A plan to protect, expand the Laser Lab gets underway
A three-part plan to protect and expand the University of Rochester’s Laboratory for Laser Energetics is gathering steam.

On a visit to the Laser Lab, Sen. Charles Schumer said he plans to call on Congress to include $75 million in federal funding for the LLE in the Fiscal Year 2018 spending bill. Schumer also expects to ask the Department of Energy to approve a new five-year cooperative agreement between the U.S. Department of Energy’s National Nuclear Security Administration and the Laser Lab in an effort to protect the laboratory. He also mentioned inviting NNSA Administrator Lisa Gordon-Hagerty to tour the LLE’s OMEGA Laser Facility.

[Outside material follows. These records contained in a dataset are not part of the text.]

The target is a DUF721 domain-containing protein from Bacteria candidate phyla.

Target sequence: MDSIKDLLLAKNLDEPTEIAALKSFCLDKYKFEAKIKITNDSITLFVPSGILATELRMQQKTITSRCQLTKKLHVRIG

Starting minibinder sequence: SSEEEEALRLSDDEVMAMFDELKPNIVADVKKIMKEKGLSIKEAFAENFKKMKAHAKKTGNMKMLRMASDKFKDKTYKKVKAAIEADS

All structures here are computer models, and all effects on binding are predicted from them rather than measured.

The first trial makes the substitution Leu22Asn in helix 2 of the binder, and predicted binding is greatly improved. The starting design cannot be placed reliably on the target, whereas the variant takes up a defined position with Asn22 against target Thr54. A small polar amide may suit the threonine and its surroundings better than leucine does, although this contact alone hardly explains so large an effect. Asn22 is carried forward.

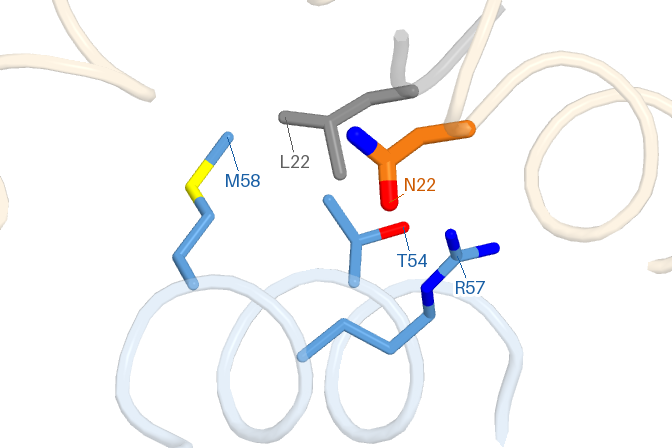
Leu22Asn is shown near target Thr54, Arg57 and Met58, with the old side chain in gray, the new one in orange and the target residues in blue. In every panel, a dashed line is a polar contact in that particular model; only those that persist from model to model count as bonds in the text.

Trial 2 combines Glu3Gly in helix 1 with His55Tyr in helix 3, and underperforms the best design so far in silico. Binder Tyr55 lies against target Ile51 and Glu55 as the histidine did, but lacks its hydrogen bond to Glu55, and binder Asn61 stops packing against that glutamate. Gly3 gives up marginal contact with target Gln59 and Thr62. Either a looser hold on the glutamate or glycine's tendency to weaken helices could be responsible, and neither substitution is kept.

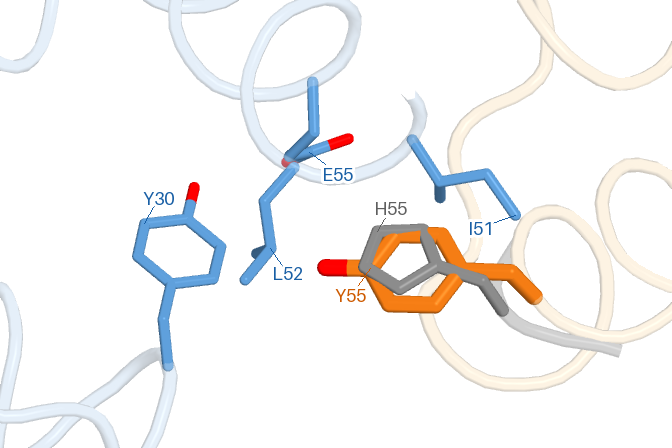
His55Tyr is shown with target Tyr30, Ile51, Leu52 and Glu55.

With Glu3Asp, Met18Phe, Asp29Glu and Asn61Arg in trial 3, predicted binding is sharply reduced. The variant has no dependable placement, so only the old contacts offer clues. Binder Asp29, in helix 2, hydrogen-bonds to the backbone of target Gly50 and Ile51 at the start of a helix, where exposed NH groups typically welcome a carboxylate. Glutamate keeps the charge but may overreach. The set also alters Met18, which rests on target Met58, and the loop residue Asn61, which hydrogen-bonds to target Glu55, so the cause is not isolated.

“Turning out the lights on the laser lab is a horrible idea, and I promise you, it will not happen under my watch,” Schumer said.
The Trump Administration’s Fiscal Year 2019 budget, announced last month, proposed significant cuts to the lab and a “three-year ramp-down” in federal support. During his visit, Schumer praised the LLE for creating jobs and advancing scientific research in physics, optics, and photonics.
“The Laser Lab is vital not only to Rochester but to the United States and our national security,” Schumer said. “We lead the world in physical science research, including technology, because we’ve invested in the hard sciences. It’s the future of America.”
Created in 1970, the laboratory is home to the Omega laser facility, the most powerful laser facility housed at any university and one of the most powerful of its kind in the world.
The OMEGA system includes a 60-beam, high-peak-power laser. A second four-beam system known as OMEGA EP became operational in 2008. The $100 million-plus facility can produce laser powers of over 1,000-billion watts, and has kept the lab’s facilities at the cutting edge of laser-science technology.